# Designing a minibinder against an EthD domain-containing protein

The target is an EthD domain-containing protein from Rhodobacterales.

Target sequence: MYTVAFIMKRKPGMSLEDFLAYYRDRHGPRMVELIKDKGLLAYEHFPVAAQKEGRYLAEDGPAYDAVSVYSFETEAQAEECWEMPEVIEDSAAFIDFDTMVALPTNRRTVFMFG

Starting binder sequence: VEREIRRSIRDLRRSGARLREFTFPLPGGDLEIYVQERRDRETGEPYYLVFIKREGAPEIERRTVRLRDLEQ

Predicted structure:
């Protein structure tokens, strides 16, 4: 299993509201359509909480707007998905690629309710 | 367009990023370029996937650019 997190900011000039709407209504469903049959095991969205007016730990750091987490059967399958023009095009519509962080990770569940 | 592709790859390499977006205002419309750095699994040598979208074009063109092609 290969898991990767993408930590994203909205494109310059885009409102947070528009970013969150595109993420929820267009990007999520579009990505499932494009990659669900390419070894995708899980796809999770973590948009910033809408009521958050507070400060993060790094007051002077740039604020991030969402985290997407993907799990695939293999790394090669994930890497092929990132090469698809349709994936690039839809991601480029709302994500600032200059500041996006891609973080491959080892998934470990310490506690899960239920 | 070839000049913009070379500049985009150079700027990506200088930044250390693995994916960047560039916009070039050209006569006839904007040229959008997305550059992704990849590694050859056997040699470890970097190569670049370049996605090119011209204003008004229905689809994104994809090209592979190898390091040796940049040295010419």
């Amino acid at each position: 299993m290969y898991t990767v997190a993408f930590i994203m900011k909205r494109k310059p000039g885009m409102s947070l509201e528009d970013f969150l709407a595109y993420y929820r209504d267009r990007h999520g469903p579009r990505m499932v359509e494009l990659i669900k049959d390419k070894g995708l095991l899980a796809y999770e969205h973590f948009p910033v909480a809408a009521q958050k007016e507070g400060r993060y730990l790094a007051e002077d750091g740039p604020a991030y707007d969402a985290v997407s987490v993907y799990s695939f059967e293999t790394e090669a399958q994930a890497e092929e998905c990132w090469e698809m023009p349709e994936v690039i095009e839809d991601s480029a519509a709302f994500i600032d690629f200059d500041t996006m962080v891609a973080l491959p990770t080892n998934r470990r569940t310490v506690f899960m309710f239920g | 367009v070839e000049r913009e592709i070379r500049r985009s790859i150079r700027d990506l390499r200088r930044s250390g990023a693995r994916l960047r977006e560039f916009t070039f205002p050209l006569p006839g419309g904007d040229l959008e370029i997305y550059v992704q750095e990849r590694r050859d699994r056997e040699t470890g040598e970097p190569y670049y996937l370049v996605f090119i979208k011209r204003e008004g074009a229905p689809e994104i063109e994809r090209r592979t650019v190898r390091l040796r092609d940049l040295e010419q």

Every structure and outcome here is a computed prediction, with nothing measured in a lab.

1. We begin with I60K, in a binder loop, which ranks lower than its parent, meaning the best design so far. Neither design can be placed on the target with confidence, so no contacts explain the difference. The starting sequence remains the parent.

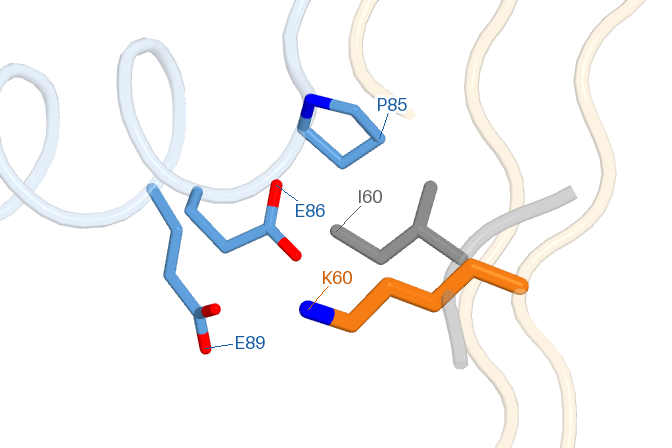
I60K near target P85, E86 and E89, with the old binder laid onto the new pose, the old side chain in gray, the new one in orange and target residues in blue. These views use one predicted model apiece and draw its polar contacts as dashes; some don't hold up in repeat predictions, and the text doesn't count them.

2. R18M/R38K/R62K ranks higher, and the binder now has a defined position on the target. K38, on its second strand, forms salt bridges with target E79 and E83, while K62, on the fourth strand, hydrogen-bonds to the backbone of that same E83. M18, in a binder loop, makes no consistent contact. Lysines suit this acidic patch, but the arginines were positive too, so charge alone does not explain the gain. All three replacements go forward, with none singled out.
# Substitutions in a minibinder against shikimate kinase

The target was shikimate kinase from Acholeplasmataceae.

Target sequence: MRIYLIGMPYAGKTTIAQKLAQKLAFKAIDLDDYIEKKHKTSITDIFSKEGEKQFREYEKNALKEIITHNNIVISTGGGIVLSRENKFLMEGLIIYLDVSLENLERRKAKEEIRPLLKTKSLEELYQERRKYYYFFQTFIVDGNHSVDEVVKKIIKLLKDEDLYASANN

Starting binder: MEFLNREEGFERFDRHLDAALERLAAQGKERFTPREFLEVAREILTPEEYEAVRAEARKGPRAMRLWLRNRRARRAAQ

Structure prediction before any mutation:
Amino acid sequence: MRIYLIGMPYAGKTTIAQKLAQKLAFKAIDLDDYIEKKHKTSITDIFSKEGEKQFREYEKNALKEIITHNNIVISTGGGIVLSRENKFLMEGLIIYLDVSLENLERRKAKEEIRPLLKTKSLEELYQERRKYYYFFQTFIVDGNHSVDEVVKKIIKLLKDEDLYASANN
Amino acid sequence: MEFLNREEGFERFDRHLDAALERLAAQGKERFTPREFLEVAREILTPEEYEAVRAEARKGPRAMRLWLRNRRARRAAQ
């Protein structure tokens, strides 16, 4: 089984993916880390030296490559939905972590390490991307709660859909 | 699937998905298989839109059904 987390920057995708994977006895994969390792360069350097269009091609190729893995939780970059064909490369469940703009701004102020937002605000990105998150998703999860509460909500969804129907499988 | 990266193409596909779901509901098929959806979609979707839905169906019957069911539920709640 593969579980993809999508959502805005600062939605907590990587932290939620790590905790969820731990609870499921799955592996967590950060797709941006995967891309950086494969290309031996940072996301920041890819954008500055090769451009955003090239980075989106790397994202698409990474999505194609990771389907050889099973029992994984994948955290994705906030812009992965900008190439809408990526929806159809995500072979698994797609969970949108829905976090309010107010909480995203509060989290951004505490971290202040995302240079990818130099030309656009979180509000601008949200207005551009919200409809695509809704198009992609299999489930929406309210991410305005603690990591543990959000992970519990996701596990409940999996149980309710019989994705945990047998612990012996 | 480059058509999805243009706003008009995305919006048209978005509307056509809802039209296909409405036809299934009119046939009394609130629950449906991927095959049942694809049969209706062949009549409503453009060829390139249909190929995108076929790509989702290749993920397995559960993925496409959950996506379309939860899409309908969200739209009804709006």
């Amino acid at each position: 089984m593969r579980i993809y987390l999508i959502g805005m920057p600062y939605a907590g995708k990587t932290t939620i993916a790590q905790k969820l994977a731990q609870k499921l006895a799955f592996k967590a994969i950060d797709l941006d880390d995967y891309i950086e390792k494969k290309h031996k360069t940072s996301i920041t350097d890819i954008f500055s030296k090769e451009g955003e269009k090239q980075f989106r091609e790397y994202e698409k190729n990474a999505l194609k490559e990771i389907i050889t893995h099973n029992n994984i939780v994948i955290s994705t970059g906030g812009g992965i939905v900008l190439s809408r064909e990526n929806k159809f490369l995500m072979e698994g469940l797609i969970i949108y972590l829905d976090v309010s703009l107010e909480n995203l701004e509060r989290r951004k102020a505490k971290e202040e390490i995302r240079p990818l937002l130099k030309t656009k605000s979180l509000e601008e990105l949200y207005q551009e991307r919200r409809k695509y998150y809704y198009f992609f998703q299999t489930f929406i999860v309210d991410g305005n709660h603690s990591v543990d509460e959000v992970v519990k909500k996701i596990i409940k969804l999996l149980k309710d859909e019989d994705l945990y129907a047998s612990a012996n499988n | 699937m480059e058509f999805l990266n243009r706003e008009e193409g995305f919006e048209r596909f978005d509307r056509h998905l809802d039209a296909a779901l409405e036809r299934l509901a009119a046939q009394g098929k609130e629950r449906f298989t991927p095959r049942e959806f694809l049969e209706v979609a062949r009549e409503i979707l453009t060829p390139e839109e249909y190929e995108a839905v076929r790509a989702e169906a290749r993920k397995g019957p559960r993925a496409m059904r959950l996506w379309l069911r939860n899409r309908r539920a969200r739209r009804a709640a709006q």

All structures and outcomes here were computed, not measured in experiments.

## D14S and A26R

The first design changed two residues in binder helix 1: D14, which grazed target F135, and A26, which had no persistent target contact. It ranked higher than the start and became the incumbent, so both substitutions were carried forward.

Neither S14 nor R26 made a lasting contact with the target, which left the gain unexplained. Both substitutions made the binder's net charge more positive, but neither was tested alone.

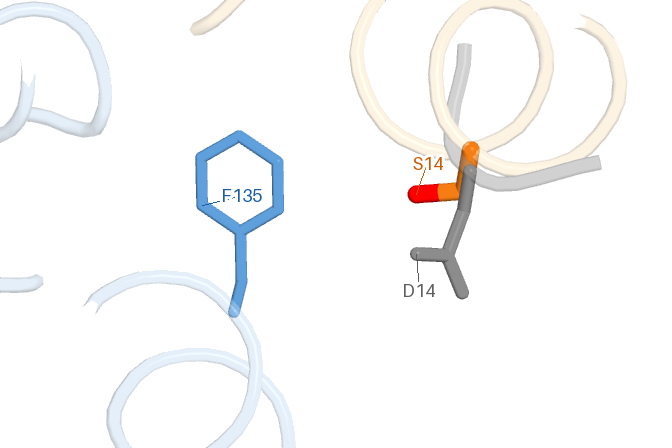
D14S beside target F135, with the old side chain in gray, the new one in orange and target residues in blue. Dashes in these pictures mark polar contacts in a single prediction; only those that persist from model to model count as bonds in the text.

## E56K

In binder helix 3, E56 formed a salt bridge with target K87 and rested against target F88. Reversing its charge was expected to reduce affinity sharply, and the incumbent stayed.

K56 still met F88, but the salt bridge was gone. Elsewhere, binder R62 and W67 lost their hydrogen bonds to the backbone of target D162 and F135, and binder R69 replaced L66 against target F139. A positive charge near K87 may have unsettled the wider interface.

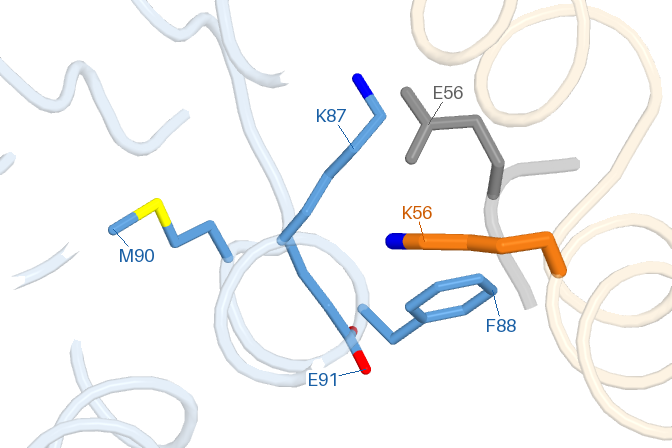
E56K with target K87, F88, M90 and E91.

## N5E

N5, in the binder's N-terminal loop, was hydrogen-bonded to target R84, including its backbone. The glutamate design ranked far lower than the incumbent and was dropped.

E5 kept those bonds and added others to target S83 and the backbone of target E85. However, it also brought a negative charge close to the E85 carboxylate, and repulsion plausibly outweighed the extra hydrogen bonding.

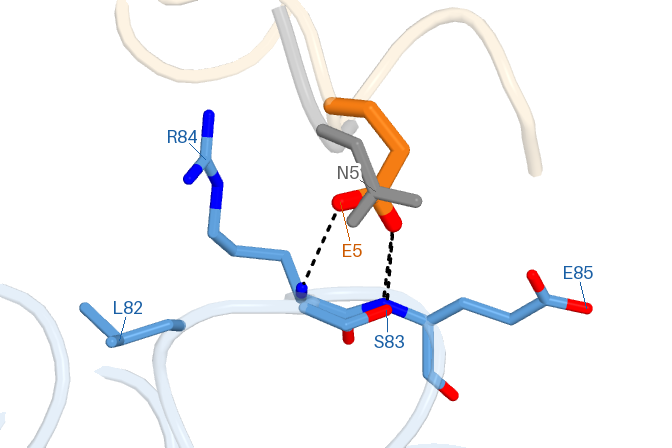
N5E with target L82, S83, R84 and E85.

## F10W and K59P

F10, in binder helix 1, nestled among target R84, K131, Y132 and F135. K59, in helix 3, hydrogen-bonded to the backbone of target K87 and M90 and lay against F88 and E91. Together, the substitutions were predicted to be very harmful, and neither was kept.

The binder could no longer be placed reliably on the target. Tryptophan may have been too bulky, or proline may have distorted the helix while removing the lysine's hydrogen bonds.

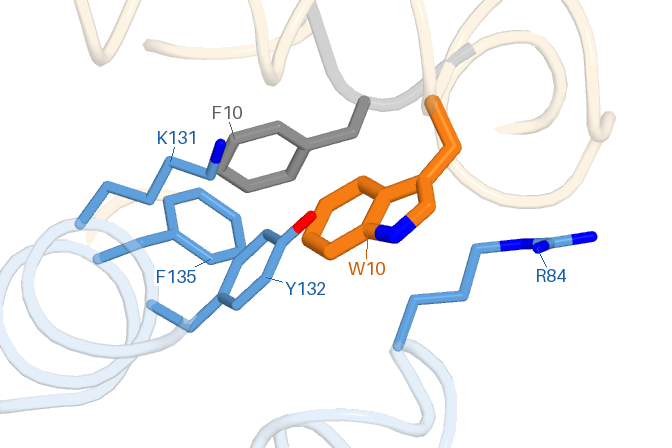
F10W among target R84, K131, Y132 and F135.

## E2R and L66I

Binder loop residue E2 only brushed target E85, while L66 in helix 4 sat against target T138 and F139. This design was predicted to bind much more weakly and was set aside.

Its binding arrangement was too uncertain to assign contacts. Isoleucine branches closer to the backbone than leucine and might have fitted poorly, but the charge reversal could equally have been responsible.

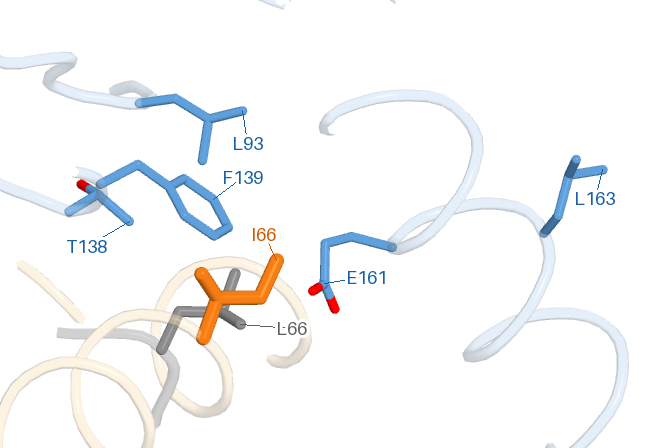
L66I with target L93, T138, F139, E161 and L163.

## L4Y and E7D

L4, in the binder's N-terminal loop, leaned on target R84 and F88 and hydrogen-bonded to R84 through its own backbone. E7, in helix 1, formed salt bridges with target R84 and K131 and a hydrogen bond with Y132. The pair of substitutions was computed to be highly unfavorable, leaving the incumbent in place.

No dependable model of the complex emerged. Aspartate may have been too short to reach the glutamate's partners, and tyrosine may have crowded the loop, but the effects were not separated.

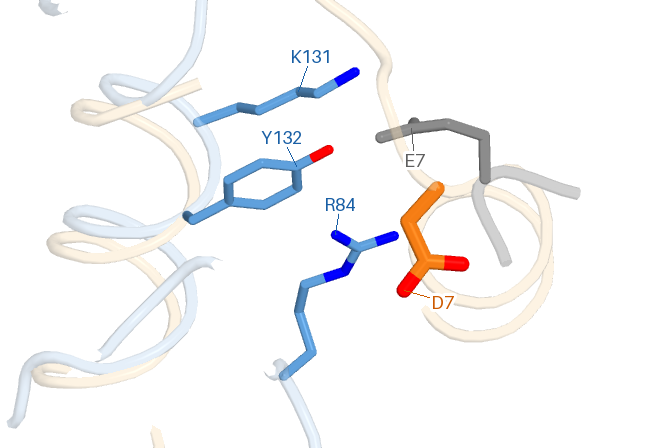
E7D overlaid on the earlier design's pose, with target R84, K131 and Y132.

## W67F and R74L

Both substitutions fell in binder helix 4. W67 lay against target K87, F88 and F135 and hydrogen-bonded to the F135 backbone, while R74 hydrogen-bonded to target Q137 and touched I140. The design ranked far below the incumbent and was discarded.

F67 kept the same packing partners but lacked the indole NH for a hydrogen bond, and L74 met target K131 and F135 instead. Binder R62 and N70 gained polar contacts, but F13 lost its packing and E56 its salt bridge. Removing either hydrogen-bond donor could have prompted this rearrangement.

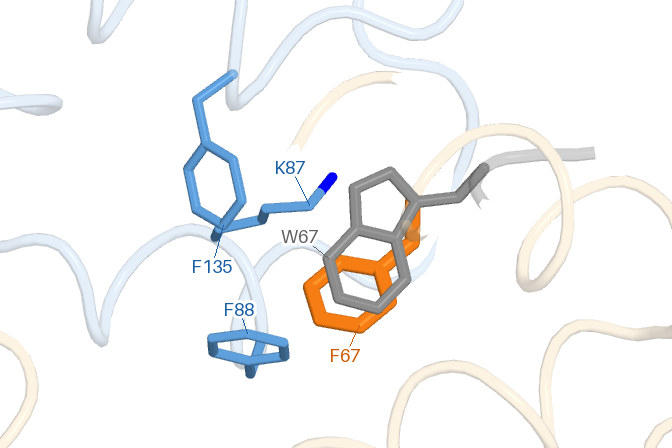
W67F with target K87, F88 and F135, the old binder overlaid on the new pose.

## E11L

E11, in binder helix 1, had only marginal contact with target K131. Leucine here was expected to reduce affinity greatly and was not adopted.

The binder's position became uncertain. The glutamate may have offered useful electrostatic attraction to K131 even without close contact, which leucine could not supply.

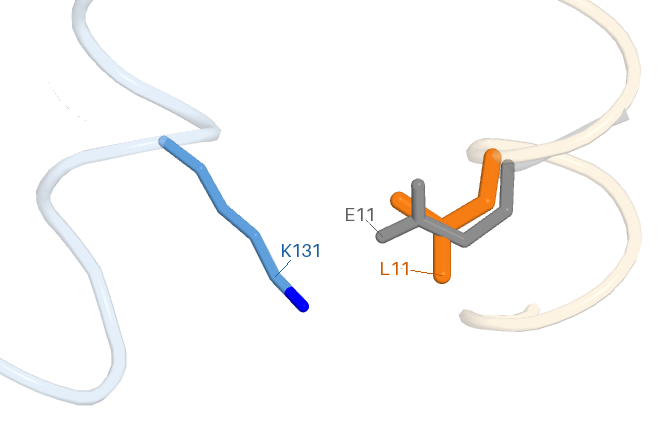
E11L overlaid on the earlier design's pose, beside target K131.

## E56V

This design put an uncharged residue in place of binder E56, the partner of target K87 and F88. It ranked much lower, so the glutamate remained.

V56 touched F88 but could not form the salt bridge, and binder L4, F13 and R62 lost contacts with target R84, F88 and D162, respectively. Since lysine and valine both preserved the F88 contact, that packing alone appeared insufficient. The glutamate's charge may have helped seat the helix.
______
- TASK TO COMPLETE:
From the entries above, copy out every line where the string "kinase" appears.

- YOUR RESPONSE:
# Substitutions in a minibinder against shikimate kinase
The target was shikimate kinase from Acholeplasmataceae.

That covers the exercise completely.